WHAT YOU ARE ASKED TO DO – When a line of the records contains "lies", copy it.
*** Block opens ***
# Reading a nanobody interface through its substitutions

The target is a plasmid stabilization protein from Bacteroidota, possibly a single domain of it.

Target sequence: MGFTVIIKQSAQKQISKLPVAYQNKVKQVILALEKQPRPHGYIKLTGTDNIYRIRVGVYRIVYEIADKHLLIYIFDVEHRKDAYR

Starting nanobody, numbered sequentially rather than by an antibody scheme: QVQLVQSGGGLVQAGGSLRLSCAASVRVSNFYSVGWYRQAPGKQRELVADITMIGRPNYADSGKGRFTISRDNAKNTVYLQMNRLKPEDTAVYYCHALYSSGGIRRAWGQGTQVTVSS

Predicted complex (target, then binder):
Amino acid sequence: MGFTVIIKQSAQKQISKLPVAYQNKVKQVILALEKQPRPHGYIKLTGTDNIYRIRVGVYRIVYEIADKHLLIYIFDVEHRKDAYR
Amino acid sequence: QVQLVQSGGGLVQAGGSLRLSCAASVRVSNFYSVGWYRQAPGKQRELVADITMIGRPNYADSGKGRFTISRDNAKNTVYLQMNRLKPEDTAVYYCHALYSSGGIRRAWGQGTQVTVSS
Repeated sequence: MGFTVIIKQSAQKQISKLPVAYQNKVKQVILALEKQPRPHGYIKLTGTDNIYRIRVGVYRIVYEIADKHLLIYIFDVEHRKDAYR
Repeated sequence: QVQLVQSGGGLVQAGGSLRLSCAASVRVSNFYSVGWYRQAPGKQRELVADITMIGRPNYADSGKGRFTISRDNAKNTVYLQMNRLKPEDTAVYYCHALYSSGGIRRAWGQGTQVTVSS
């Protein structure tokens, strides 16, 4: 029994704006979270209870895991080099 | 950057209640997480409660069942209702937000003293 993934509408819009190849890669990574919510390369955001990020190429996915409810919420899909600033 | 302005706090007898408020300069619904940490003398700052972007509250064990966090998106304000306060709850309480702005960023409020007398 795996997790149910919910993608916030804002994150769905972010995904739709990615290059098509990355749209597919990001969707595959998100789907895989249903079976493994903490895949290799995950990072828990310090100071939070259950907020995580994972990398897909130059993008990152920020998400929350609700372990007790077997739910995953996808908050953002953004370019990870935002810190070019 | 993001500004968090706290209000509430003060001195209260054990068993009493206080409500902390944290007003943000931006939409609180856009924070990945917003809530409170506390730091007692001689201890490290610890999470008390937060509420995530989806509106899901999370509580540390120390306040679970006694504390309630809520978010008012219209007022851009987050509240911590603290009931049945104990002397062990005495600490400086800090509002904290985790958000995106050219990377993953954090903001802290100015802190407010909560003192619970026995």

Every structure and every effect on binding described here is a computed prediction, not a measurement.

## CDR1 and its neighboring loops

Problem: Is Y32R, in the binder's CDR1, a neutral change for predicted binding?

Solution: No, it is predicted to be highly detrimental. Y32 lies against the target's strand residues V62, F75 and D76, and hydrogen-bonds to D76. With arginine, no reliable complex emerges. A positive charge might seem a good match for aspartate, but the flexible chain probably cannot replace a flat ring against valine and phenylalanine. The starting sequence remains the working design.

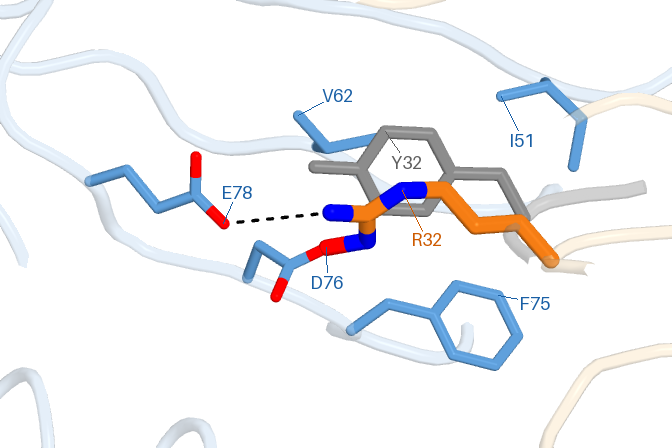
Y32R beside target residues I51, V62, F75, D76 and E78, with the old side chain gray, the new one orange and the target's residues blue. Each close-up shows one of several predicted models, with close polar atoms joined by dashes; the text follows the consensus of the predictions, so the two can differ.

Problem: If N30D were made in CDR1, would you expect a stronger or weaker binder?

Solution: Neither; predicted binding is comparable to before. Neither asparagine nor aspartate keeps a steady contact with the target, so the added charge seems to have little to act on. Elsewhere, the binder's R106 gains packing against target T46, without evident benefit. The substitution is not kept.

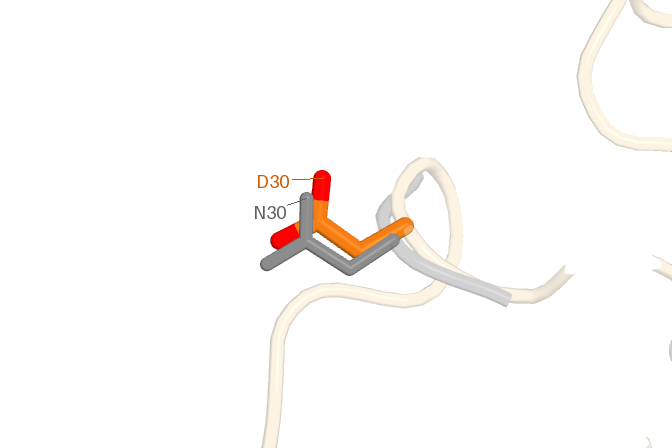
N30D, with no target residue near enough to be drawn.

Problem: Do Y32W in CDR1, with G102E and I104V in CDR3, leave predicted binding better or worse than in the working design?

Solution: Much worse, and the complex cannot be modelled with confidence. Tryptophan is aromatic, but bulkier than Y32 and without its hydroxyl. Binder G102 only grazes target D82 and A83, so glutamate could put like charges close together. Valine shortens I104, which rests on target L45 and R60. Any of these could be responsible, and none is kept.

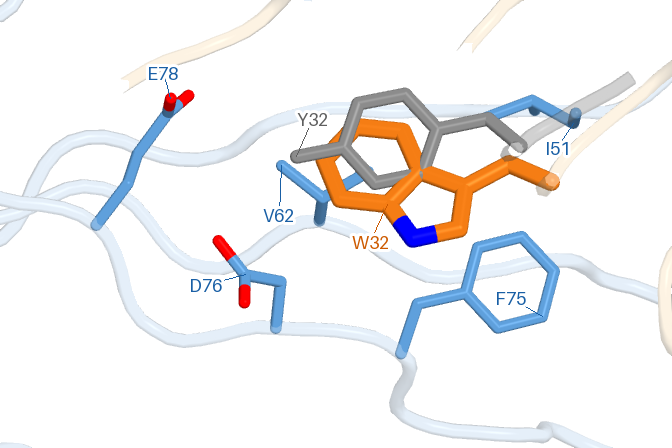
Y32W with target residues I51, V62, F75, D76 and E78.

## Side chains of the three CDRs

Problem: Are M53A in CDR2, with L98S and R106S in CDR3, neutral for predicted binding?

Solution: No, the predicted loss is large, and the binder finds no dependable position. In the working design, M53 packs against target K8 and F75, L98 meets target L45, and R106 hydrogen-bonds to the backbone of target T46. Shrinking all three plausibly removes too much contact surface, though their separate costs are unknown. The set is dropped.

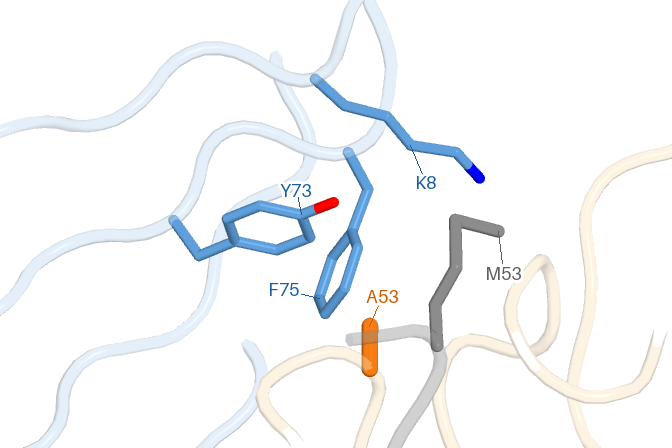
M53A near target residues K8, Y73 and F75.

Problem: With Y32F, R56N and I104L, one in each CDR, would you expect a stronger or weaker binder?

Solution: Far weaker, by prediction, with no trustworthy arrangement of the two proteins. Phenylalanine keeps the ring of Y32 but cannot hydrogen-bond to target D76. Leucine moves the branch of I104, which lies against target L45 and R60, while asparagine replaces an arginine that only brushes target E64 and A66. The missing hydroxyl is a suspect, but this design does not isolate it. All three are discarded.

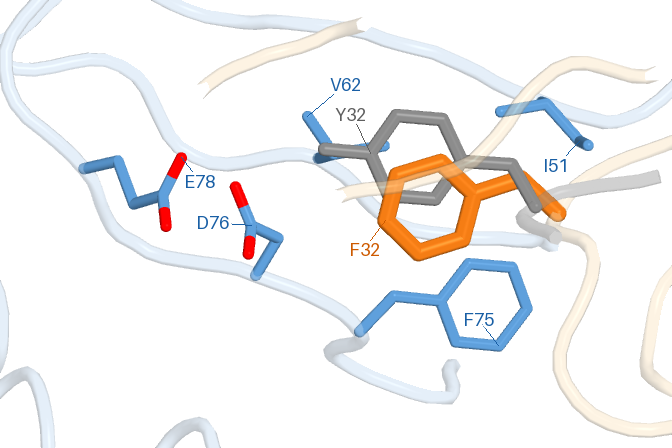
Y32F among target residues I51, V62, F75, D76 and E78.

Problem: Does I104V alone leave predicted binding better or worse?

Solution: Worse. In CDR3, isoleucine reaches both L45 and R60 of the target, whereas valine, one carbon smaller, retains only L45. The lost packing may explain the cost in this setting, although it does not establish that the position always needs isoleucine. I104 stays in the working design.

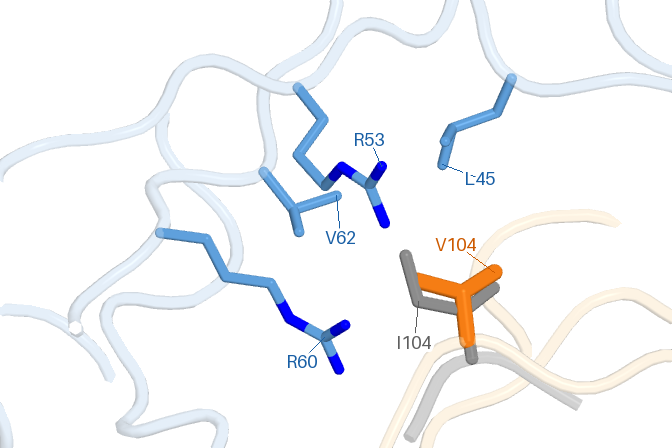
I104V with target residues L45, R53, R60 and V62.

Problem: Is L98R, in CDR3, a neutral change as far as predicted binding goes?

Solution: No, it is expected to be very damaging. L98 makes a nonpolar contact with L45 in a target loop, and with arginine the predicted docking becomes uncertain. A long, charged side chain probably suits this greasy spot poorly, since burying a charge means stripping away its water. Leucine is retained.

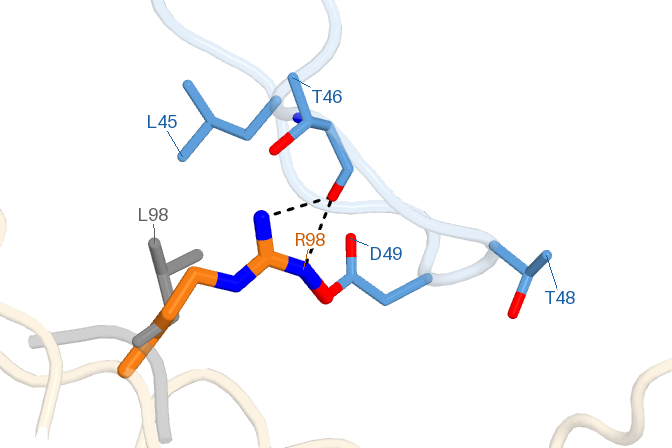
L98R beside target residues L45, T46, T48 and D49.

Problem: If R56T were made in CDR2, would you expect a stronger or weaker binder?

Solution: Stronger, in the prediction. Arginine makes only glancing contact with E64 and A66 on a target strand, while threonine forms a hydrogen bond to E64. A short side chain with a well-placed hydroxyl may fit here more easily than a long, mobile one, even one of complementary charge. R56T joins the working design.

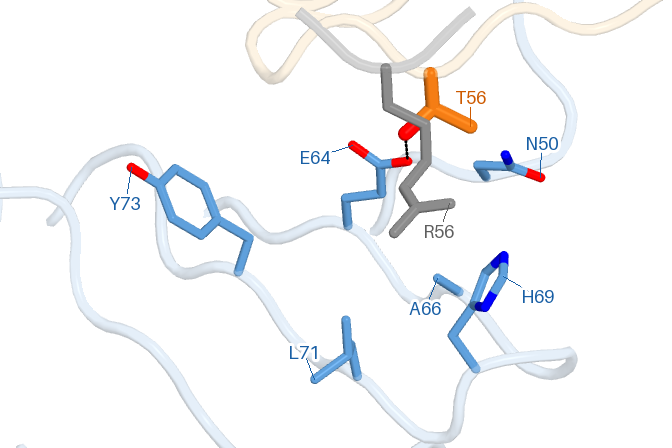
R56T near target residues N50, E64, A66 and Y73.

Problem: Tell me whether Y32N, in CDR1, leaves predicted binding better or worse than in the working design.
*** Block closes ***
RESPONSE TO THIS EXERCISE –
Solution: No, it is predicted to be highly detrimental. Y32 lies against the target's strand residues V62, F75 and D76, and hydrogen-bonds to D76. With arginine, no reliable complex emerges. A positive charge might seem a good match for aspartate, but the flexible chain probably cannot replace a flat ring against valine and phenylalanine. The starting sequence remains the working design.
Solution: Far weaker, by prediction, with no trustworthy arrangement of the two proteins. Phenylalanine keeps the ring of Y32 but cannot hydrogen-bond to target D76. Leucine moves the branch of I104, which lies against target L45 and R60, while asparagine replaces an arginine that only brushes target E64 and A66. The missing hydroxyl is a suspect, but this design does not isolate it. All three are discarded.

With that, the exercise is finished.